Desde el tribunal evaluador, el docente Lorenzo Iván Ceballos Torres, presidente del jurado, calificó la experiencia como profundamente inspiradora. “Ver el esfuerzo de este joven demuestra que nada es imposible. Personas con todas las condiciones abandonan sus estudios, pero él siguió adelante con fe y dedicación”, expresó. Además, destacó el valor del proyecto presentado, al considerar que podría contribuir a soluciones tecnológicas para mejorar el tráfico en la ciudad.

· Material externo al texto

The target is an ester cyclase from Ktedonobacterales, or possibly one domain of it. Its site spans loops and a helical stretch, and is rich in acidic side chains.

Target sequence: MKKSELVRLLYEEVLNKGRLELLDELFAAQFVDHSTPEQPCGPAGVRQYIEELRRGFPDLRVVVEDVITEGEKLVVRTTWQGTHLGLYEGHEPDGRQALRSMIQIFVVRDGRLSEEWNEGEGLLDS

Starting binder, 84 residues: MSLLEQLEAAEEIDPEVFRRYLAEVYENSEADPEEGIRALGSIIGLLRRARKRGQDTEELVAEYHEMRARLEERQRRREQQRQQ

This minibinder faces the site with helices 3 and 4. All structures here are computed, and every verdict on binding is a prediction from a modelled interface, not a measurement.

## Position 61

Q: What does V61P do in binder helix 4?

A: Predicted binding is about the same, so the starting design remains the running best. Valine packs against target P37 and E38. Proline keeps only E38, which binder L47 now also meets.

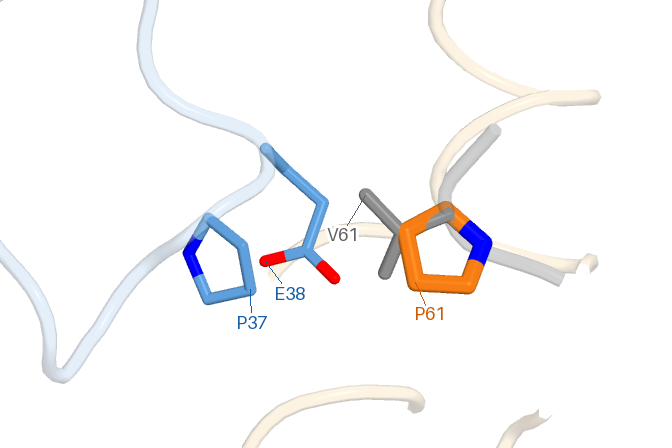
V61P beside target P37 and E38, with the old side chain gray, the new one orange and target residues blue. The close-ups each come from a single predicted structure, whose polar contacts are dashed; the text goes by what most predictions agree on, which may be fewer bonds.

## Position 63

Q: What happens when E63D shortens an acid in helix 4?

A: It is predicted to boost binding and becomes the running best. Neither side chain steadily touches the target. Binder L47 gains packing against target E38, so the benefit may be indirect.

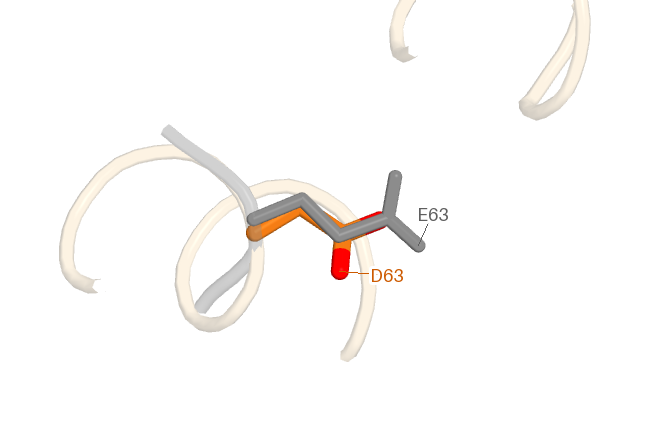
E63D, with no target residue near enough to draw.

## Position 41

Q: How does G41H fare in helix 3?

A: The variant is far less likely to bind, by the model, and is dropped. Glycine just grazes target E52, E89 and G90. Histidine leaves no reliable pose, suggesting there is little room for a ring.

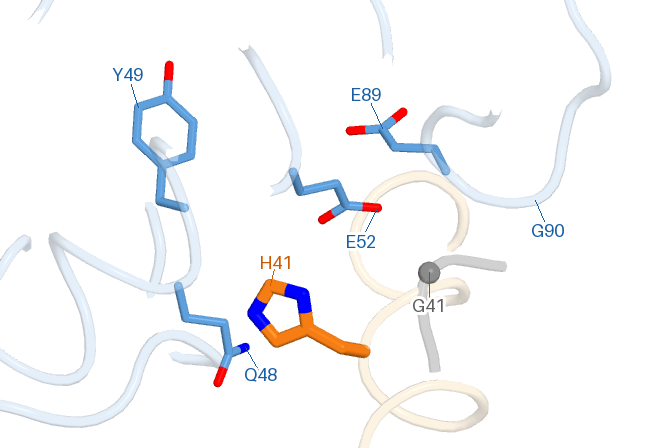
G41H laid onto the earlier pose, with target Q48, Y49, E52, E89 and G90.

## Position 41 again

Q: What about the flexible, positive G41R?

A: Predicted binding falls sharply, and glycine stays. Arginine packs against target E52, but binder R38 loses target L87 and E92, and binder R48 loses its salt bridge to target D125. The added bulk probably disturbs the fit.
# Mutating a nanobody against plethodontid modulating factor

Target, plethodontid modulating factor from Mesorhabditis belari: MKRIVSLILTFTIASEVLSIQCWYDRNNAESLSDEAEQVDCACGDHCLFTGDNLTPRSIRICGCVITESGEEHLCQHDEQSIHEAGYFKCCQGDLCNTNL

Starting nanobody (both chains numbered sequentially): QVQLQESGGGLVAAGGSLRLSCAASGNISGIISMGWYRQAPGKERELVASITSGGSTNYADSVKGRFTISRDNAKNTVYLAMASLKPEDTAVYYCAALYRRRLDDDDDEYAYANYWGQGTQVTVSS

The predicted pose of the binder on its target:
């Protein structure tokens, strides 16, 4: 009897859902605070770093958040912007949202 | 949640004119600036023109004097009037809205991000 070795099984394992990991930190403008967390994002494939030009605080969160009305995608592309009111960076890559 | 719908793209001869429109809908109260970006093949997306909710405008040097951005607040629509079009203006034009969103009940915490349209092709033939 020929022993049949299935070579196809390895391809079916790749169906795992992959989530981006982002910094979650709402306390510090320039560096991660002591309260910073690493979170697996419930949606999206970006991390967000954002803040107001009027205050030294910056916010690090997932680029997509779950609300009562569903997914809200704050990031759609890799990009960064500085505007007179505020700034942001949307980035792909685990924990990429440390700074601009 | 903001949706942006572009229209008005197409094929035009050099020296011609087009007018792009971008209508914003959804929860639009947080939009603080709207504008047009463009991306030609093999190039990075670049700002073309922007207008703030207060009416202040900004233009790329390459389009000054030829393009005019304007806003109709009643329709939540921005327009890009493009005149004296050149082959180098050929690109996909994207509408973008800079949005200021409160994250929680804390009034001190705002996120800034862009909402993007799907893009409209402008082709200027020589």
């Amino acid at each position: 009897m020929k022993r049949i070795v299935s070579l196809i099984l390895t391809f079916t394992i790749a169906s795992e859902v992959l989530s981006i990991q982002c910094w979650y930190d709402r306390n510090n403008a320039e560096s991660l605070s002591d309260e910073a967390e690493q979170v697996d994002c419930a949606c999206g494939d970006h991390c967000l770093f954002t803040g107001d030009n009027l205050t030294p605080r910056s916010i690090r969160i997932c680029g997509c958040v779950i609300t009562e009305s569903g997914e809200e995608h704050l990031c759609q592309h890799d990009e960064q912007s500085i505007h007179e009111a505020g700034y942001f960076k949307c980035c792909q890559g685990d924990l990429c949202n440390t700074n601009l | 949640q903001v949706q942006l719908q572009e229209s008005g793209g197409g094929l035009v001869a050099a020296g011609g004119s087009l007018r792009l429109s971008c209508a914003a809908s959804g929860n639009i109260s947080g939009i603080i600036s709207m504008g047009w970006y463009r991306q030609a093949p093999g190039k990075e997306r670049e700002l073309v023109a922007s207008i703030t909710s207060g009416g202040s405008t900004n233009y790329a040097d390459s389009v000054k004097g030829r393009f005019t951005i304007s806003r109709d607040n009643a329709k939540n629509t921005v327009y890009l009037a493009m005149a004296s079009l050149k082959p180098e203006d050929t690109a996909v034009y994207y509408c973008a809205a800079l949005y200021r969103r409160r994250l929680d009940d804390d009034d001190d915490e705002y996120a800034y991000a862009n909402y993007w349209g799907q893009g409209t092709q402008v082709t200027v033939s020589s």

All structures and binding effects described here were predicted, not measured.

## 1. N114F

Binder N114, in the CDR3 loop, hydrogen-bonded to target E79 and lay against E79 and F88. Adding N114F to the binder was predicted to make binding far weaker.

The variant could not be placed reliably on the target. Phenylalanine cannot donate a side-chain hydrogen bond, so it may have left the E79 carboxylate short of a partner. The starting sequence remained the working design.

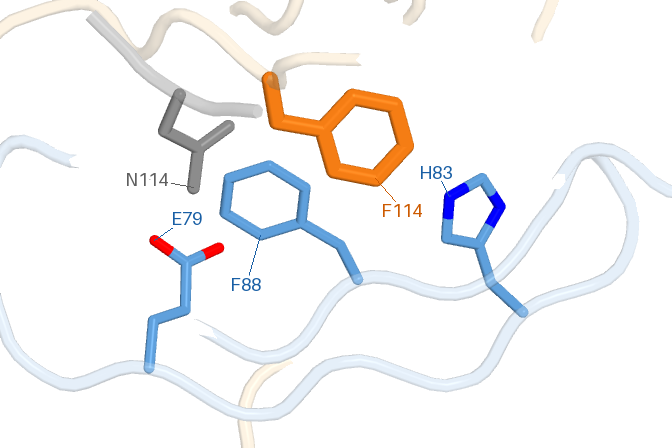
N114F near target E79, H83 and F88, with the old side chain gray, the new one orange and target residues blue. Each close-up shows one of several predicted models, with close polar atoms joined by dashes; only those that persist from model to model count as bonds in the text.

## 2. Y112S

Graduarse sin límites ni barreras
El acompañamiento institucional también fue fundamental durante la carrera. La doctora Nelly Valencia Martínez, gestora de bienestar estudiantil de la carrera de software, explicó que Ronny tiene 80 % de discapacidad física, lo que implicó adaptar estrategias académicas durante su formación. “Se le brindó seguimiento durante los diez semestres de la carrera y se implementaron estrategias para facilitar su participación en clases y evaluaciones”, señaló.
Desde la perspectiva institucional, la vicerectora académica Sofía Lovato Torres destacó que casos como este reflejan el compromiso de la universidad con la educación inclusiva. “Estamos trabajando para brindar acompañamiento a estudiantes con diferentes tipos de discapacidad, con herramientas metodológicas y asesoramiento especializado para garantizar su formación profesional”, explicó. Según indicó, actualmente la universidad cuenta con entre 300 y 400 estudiantes con diferentes capacidades, quienes reciben apoyo académico y psicológico.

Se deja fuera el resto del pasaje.